Art in Vienna 1898-1918 By Peter Vergo. (Phaidon, 288 pages, 250 color, $59.95.)

Luxurious, decadent and highly erotic, the paintings and drawings of the Vienna Secession era — especially those of Gustav Klimt and Egon Schiele — are enormously more popular now than when this book was first published 40 years ago. Now updated and redesigned, it is a definitive survey of the interplay of art, architecture, music, literature and the design of everything from fabric to type and teapots that gave Vienna its febrile sizzle at the beginning of the 20th century.

The artistic stagnation of Vienna at the end of the 19th century was rudely shaken by the artists of the Vienna Secession. Their work shocked a conservative public, but their successive exhibitions, their magazine Ver Sacrum, and their application to the applied arts and architecture soon brought them an enthusiastic following and wealthy patronage. Art in Vienna, 1898–1918: Klimt, Kokoschka, Schiele and their Contemporaries, now published in its 4th edition, brilliantly traces the course of this development. Klimt, Kokoschka and Schiele were the leading figures in the fine arts; Wagner, Olbrich, Loos and Hoffmann in architecture and the applied arts. In other fields, Mahler, Freud and Schnitzler were influencing the avant‐garde.

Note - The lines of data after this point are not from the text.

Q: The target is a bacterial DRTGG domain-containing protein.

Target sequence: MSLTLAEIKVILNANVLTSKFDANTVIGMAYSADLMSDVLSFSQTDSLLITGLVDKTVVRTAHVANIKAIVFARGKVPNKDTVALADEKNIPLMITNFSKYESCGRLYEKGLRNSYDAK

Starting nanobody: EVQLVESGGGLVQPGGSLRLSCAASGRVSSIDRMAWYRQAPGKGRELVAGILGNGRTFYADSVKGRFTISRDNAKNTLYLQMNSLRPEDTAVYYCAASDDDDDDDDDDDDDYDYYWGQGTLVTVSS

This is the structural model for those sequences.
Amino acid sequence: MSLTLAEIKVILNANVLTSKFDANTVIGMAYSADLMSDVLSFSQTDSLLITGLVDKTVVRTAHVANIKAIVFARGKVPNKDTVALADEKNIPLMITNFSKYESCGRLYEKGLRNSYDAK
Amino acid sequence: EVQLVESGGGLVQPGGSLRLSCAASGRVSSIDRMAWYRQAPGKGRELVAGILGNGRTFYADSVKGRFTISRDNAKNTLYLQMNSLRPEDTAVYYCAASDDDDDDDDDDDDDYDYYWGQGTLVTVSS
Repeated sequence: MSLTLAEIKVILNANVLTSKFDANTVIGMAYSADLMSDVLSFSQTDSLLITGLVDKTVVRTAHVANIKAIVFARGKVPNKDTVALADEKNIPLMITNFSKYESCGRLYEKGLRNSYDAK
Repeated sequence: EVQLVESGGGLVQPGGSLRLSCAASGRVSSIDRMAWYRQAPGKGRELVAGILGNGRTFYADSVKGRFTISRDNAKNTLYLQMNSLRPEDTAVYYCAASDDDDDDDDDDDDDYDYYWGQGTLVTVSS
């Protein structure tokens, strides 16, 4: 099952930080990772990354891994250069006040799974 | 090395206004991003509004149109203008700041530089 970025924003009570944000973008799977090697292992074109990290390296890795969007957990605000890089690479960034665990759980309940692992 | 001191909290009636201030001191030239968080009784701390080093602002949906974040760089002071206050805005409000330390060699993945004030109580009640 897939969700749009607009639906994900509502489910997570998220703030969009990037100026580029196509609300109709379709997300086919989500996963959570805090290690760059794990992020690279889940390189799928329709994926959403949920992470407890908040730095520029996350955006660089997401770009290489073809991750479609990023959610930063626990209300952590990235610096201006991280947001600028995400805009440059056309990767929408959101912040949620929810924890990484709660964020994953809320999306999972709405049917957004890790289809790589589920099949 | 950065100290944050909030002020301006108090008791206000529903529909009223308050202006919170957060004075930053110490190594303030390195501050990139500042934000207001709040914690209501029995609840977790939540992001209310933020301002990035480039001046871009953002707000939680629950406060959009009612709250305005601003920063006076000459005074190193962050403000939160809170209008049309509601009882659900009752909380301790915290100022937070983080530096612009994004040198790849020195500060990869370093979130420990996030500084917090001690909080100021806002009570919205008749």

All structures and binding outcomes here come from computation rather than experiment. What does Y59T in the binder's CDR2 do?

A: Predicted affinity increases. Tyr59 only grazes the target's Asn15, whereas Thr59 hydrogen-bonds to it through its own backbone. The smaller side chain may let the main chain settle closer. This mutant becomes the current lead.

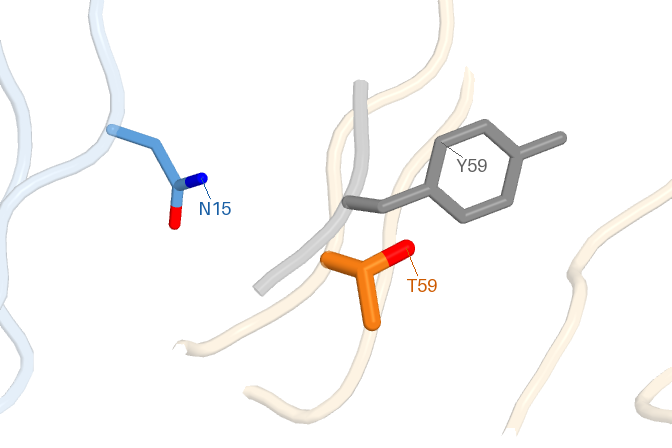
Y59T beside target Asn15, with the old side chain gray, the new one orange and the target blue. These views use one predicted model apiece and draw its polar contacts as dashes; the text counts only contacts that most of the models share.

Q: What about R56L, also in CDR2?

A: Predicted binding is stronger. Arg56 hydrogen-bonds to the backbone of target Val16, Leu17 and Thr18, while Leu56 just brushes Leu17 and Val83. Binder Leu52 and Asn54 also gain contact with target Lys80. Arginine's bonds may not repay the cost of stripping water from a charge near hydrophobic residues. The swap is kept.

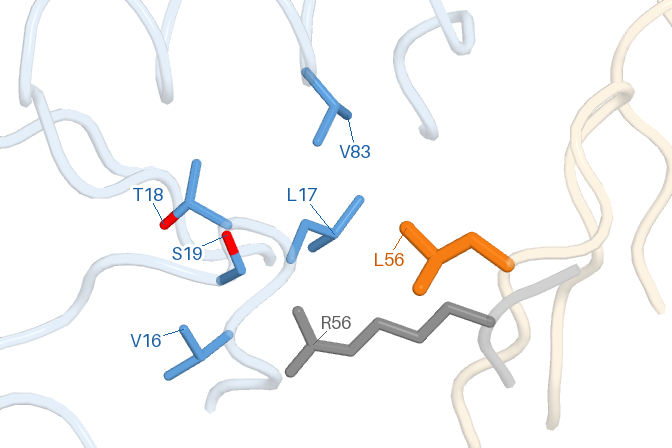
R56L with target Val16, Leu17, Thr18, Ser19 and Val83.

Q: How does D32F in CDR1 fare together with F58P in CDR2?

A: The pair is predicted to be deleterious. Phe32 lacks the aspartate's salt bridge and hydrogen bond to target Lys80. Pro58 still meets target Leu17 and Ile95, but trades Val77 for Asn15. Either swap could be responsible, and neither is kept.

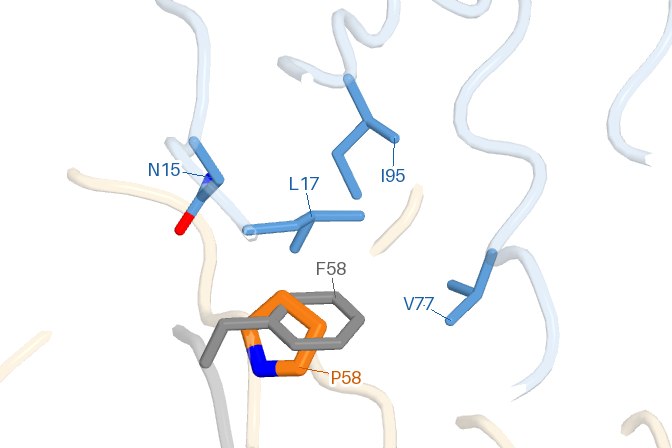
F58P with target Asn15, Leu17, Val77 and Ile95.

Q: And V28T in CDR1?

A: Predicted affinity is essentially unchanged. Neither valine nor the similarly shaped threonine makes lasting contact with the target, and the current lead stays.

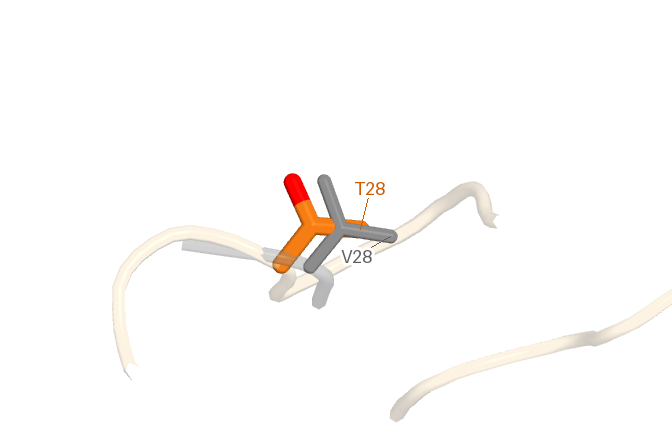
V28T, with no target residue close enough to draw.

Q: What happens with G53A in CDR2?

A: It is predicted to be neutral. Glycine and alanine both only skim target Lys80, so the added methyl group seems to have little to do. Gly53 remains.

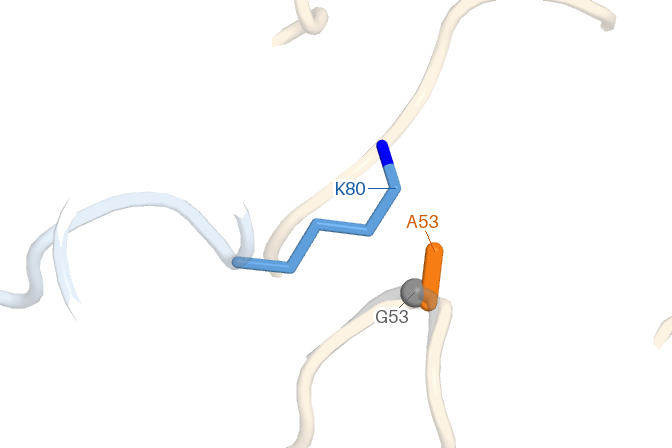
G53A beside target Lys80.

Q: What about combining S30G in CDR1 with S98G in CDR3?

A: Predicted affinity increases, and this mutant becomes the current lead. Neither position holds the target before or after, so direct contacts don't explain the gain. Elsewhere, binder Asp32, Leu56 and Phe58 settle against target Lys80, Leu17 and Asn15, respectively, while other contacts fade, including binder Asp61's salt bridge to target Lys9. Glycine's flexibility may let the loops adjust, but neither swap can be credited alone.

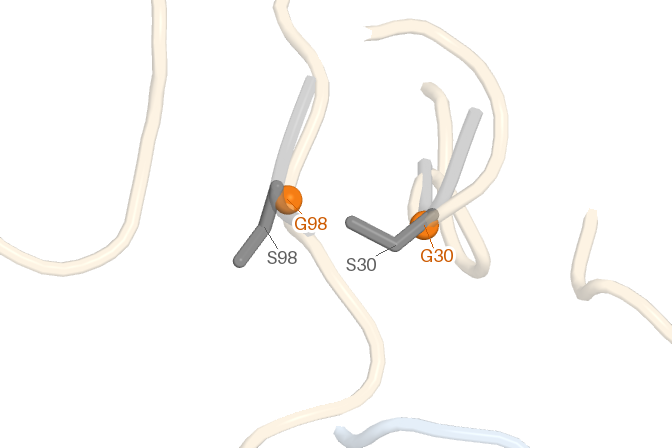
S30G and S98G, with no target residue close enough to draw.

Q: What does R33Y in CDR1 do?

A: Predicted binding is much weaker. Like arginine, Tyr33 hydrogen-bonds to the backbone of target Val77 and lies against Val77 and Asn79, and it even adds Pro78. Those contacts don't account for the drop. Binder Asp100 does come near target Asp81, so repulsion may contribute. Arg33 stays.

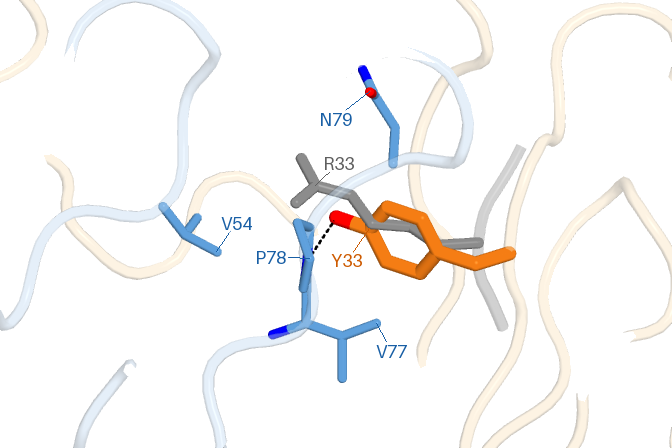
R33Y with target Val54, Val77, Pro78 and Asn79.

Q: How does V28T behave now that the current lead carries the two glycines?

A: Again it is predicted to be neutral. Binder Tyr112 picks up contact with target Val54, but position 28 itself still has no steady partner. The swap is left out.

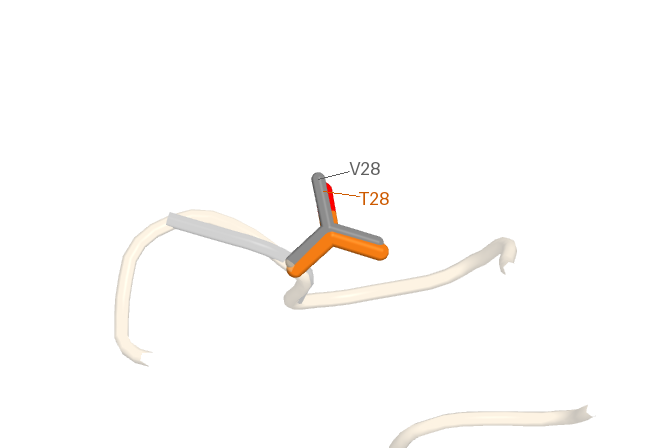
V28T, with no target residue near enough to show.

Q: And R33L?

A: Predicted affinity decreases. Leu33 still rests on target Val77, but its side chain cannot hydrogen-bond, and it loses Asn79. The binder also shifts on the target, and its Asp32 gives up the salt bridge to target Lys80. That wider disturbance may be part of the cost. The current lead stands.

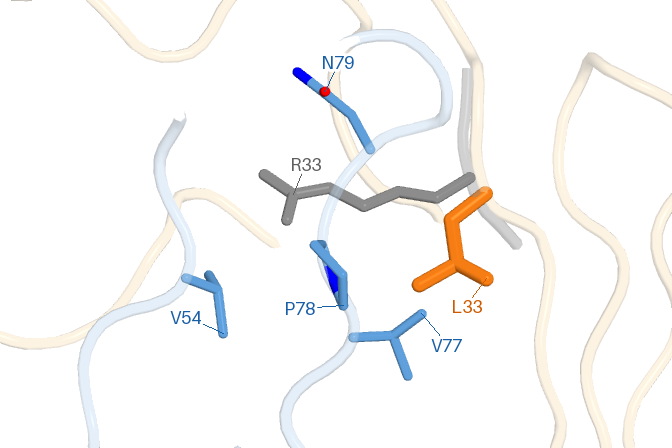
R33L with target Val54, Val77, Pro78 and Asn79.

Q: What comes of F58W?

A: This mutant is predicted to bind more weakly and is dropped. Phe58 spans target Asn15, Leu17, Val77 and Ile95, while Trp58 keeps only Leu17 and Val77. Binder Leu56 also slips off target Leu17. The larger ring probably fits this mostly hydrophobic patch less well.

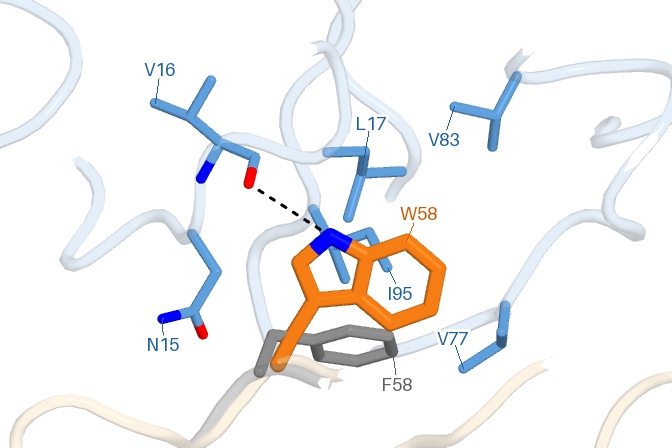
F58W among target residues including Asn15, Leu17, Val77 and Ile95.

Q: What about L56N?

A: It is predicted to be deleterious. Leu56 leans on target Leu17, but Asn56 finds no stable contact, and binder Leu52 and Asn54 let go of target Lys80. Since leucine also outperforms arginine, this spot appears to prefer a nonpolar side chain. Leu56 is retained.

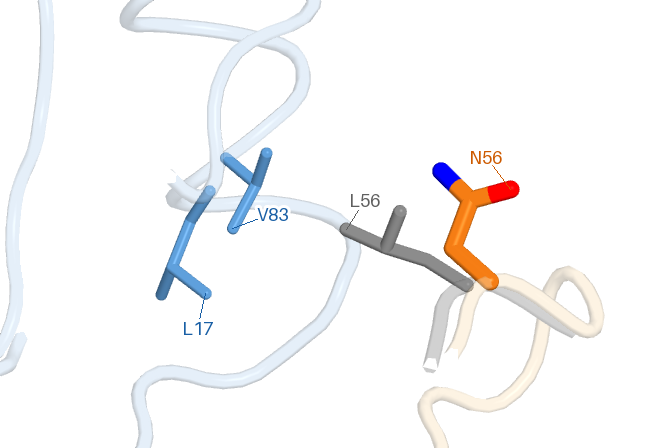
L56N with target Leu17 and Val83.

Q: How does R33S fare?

The book includes eye‐witness accounts of exhibitions, the opening of the Secession building and other events, and the result is a fascinating documentary study of the members of an artistic movement which is much admired today. Some 150 color images and 75 black and white archival illustrations make this a sumptuous and historically engrossing study of a period when Vienna was the centre of the European art world.